(Dataset excerpts)
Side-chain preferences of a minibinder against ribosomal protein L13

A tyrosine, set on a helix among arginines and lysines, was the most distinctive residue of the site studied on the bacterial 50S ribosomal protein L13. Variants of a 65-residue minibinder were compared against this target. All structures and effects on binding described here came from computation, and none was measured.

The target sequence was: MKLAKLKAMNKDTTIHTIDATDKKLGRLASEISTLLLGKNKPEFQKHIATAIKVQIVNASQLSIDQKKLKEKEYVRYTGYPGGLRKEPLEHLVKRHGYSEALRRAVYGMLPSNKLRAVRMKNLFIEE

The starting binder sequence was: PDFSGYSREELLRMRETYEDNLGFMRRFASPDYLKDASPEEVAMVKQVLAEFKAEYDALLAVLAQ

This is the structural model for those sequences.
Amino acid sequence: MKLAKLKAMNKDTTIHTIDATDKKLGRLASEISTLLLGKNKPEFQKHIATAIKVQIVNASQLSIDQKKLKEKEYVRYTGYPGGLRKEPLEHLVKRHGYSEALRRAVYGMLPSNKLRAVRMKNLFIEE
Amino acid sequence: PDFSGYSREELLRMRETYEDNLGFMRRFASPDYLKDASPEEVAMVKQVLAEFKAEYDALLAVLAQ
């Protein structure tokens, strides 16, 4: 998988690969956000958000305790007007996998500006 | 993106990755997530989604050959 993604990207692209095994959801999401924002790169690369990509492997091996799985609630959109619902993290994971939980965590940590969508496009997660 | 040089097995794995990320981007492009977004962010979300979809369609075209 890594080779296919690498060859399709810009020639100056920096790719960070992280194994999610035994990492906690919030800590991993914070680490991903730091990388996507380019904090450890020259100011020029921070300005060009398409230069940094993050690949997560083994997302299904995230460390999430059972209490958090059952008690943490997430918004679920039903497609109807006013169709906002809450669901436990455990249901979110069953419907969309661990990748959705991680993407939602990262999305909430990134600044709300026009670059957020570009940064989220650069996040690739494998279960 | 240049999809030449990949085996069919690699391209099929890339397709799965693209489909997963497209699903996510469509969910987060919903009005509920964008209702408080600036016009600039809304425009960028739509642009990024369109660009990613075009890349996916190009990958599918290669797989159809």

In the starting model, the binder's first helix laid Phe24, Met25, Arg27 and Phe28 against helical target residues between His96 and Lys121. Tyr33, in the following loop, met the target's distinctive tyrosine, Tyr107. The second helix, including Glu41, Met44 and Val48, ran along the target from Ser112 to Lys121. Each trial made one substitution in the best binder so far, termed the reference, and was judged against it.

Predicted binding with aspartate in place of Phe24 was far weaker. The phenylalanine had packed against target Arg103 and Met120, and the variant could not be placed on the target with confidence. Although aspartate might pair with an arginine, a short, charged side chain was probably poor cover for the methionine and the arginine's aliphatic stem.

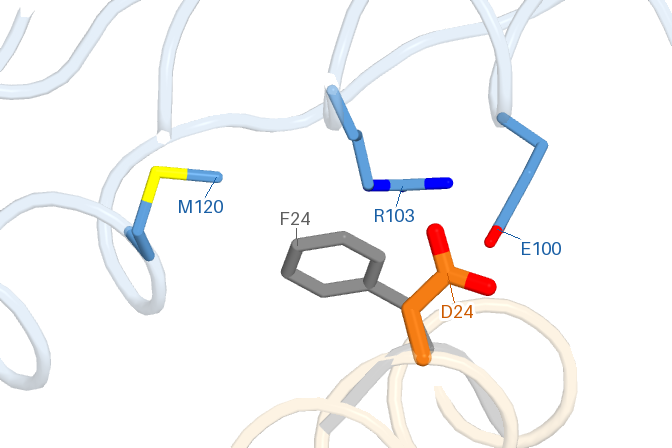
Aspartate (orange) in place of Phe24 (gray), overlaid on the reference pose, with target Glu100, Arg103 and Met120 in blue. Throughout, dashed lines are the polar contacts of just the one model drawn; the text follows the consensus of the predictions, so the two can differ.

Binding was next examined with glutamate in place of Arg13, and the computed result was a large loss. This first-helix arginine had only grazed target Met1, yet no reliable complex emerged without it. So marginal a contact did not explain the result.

**TASK DESCRIPTION**: Without including a single picture, restate all of the data word for word.

**SOLUTION TO THE PROBLEM**:
Side-chain preferences of a minibinder against ribosomal protein L13

A tyrosine, set on a helix among arginines and lysines, was the most distinctive residue of the site studied on the bacterial 50S ribosomal protein L13. Variants of a 65-residue minibinder were compared against this target. All structures and effects on binding described here came from computation, and none was measured.

The target sequence was: MKLAKLKAMNKDTTIHTIDATDKKLGRLASEISTLLLGKNKPEFQKHIATAIKVQIVNASQLSIDQKKLKEKEYVRYTGYPGGLRKEPLEHLVKRHGYSEALRRAVYGMLPSNKLRAVRMKNLFIEE

The starting binder sequence was: PDFSGYSREELLRMRETYEDNLGFMRRFASPDYLKDASPEEVAMVKQVLAEFKAEYDALLAVLAQ

This is the structural model for those sequences.
Amino acid sequence: MKLAKLKAMNKDTTIHTIDATDKKLGRLASEISTLLLGKNKPEFQKHIATAIKVQIVNASQLSIDQKKLKEKEYVRYTGYPGGLRKEPLEHLVKRHGYSEALRRAVYGMLPSNKLRAVRMKNLFIEE
Amino acid sequence: PDFSGYSREELLRMRETYEDNLGFMRRFASPDYLKDASPEEVAMVKQVLAEFKAEYDALLAVLAQ
């Protein structure tokens, strides 16, 4: 998988690969956000958000305790007007996998500006 | 993106990755997530989604050959 993604990207692209095994959801999401924002790169690369990509492997091996799985609630959109619902993290994971939980965590940590969508496009997660 | 040089097995794995990320981007492009977004962010979300979809369609075209 890594080779296919690498060859399709810009020639100056920096790719960070992280194994999610035994990492906690919030800590991993914070680490991903730091990388996507380019904090450890020259100011020029921070300005060009398409230069940094993050690949997560083994997302299904995230460390999430059972209490958090059952008690943490997430918004679920039903497609109807006013169709906002809450669901436990455990249901979110069953419907969309661990990748959705991680993407939602990262999305909430990134600044709300026009670059957020570009940064989220650069996040690739494998279960 | 240049999809030449990949085996069919690699391209099929890339397709799965693209489909997963497209699903996510469509969910987060919903009005509920964008209702408080600036016009600039809304425009960028739509642009990024369109660009990613075009890349996916190009990958599918290669797989159809």

In the starting model, the binder's first helix laid Phe24, Met25, Arg27 and Phe28 against helical target residues between His96 and Lys121. Tyr33, in the following loop, met the target's distinctive tyrosine, Tyr107. The second helix, including Glu41, Met44 and Val48, ran along the target from Ser112 to Lys121. Each trial made one substitution in the best binder so far, termed the reference, and was judged against it.

Predicted binding with aspartate in place of Phe24 was far weaker. The phenylalanine had packed against target Arg103 and Met120, and the variant could not be placed on the target with confidence. Although aspartate might pair with an arginine, a short, charged side chain was probably poor cover for the methionine and the arginine's aliphatic stem.

Aspartate (orange) in place of Phe24 (gray), overlaid on the reference pose, with target Glu100, Arg103 and Met120 in blue. Throughout, dashed lines are the polar contacts of just the one model drawn; the text follows the consensus of the predictions, so the two can differ.

Binding was next examined with glutamate in place of Arg13, and the computed result was a large loss. This first-helix arginine had only grazed target Met1, yet no reliable complex emerged without it. So marginal a contact did not explain the result.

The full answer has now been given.